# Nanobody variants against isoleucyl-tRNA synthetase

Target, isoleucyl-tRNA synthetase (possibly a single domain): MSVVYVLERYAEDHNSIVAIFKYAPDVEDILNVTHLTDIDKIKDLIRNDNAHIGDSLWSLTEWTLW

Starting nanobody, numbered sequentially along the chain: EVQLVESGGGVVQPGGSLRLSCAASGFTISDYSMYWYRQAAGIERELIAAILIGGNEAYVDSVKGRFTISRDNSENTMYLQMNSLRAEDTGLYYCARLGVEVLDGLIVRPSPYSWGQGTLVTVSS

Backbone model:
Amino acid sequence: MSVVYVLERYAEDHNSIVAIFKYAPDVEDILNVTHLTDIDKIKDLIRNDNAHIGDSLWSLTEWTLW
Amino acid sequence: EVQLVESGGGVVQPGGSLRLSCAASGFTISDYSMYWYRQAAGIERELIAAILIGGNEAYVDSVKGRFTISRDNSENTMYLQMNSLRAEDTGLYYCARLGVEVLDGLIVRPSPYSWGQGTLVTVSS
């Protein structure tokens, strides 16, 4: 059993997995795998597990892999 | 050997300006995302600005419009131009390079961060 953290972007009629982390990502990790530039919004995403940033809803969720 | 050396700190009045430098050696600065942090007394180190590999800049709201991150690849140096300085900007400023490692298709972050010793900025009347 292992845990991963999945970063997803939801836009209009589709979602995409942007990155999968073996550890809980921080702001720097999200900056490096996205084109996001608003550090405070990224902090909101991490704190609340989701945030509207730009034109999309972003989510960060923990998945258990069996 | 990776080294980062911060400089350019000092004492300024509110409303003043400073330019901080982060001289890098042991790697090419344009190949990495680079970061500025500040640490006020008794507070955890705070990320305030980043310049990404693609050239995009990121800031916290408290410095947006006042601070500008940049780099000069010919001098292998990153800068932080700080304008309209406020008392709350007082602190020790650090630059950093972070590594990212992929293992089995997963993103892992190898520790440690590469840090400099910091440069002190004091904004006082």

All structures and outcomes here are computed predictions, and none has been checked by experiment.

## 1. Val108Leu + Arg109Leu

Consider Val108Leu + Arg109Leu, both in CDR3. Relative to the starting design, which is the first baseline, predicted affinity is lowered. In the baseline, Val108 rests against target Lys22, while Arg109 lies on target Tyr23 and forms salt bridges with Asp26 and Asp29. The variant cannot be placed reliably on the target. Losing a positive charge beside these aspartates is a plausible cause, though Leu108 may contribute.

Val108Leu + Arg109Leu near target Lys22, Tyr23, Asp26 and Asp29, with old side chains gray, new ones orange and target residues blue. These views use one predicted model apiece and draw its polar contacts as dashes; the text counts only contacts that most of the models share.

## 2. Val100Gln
----
Task prompt: Once you reach the line that contains "Val108Leu + Arg109Leu near", print it and every line after it exactly as written, stopping at the last line of the records and adding nothing.

Answer:
Val108Leu + Arg109Leu near target Lys22, Tyr23, Asp26 and Asp29, with old side chains gray, new ones orange and target residues blue. These views use one predicted model apiece and draw its polar contacts as dashes; the text counts only contacts that most of the models share.

## 2. Val100Gln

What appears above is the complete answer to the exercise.